Canceled deals, anti-Chinese protests

However, some of China’s deals with Bangladesh could not be worked out for various reasons. Recently, Joydevpur-Ishwardi double line project and Akhaura-Sylhet dual gauge project have been canceled. Reports say contracts were also terminated for bribery by the state-owned China Communications Construction Company, which was blacklisted by Bangladesh authorities in 2018.

Unlike some South Asian nations such as Pakistan and Sri Lanka, Bangladesh has been careful in its micro-economic management to prevent itself from falling into a Chinese debt trap and has not pushed the BRI too hard.
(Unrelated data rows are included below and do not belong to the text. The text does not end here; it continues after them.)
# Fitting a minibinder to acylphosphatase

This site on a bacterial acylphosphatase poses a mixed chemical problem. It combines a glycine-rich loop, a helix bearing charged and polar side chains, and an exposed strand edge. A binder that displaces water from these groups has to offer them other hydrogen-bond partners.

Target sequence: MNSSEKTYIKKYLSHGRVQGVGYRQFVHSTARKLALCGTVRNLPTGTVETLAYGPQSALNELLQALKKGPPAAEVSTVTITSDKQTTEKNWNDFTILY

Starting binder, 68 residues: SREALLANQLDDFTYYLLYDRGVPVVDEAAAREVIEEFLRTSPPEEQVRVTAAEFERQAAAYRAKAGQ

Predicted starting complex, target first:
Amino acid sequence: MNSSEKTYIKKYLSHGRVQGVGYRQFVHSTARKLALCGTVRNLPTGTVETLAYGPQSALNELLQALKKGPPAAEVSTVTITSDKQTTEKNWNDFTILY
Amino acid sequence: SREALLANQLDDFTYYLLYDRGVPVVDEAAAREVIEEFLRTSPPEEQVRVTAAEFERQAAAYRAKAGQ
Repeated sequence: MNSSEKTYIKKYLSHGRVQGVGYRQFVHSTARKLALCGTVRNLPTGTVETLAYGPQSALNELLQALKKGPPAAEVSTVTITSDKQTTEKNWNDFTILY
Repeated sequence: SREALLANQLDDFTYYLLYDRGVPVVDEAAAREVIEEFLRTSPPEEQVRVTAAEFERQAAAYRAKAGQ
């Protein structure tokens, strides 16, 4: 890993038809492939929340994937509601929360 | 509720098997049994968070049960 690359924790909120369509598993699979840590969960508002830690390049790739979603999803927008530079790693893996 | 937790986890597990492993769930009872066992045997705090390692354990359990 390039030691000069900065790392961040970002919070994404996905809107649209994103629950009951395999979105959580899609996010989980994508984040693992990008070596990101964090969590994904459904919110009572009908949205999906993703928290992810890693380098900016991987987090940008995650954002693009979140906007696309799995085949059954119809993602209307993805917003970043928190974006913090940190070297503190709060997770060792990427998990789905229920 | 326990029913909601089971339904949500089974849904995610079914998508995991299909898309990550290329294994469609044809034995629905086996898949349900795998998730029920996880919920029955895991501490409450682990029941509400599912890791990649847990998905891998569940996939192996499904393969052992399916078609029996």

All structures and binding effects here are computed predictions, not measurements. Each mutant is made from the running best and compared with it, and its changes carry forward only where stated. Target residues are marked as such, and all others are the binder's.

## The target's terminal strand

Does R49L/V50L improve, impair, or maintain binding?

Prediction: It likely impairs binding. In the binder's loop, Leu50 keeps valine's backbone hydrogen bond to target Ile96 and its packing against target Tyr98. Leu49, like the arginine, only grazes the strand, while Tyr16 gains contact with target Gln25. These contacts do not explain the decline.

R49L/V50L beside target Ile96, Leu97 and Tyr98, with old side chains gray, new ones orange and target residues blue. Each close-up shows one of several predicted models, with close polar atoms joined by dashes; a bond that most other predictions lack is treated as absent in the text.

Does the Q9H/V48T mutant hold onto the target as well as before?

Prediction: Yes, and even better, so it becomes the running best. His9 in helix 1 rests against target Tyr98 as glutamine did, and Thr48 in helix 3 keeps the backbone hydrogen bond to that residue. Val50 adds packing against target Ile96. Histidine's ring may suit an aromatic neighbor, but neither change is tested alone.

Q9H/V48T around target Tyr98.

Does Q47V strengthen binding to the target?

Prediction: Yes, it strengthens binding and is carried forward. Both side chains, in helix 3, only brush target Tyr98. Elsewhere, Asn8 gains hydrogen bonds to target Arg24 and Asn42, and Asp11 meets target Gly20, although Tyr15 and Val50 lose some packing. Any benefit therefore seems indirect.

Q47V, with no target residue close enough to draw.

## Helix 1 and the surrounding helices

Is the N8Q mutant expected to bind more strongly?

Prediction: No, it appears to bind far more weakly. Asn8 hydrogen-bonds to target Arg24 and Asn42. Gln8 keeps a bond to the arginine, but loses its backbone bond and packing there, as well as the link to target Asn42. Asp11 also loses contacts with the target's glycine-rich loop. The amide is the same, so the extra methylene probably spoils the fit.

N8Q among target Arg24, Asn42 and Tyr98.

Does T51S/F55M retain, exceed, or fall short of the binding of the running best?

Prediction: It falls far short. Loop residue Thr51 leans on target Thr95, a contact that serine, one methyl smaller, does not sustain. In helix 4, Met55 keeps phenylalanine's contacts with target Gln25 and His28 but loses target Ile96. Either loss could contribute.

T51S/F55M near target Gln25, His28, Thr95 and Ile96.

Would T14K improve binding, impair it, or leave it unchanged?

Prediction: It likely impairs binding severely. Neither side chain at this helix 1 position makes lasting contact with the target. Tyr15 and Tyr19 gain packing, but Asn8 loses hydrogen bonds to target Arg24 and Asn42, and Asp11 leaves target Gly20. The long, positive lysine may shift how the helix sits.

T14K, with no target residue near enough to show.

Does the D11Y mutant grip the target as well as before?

It also did not allow Chinese investment in the development of maritime infrastructure that could have entailed a future People’s Liberation Army Navy presence, as it canceled the Sonadia project and only agreed to a port project in Payra, which can be approached through a 75-km-long canal and is not suitable for the development of a naval base.

Reports also indicate that the Sino-Bangla ties and Beijing’s infrastructure development projects are facing major hurdles with clashes breaking out between local workers and Chinese technicians in a number of places. Moreover, in the wake of popular protests against coal-based power plants in Bangladesh, some projects including Chinese-supported ones were withdrawn primarily due to environmental concerns. Chinese atheism is an issue too in a Muslim-majority nation like Bangladesh.
In another indication of growing discontent against China, several Islamic parties, civil society groups and non-government organizations have recently organized protests across Beijing, calling upon the Chinese government to stop Uyghur genocide in the Xinjiang region and free them from prison camps. These Islamic leaders demanded a boycott of Chinese goods, the expulsion of the Chinese ambassador Li Jiming and even severing of diplomatic relations with Beijing if the oppression persists.  

Chinese ‘hegemonism’

China has also been trying to make subtle forays into Bangladesh’s internal decision-making process. On 27 April 2021, China’s Minister of Defense General Wi Fenghe, during his visit to Dhaka, told the Bangladesh government that Beijing and Dhaka should make joint efforts against powers from outside the region establishing a “military alliance” in South Asia and practicing “hegemonism”.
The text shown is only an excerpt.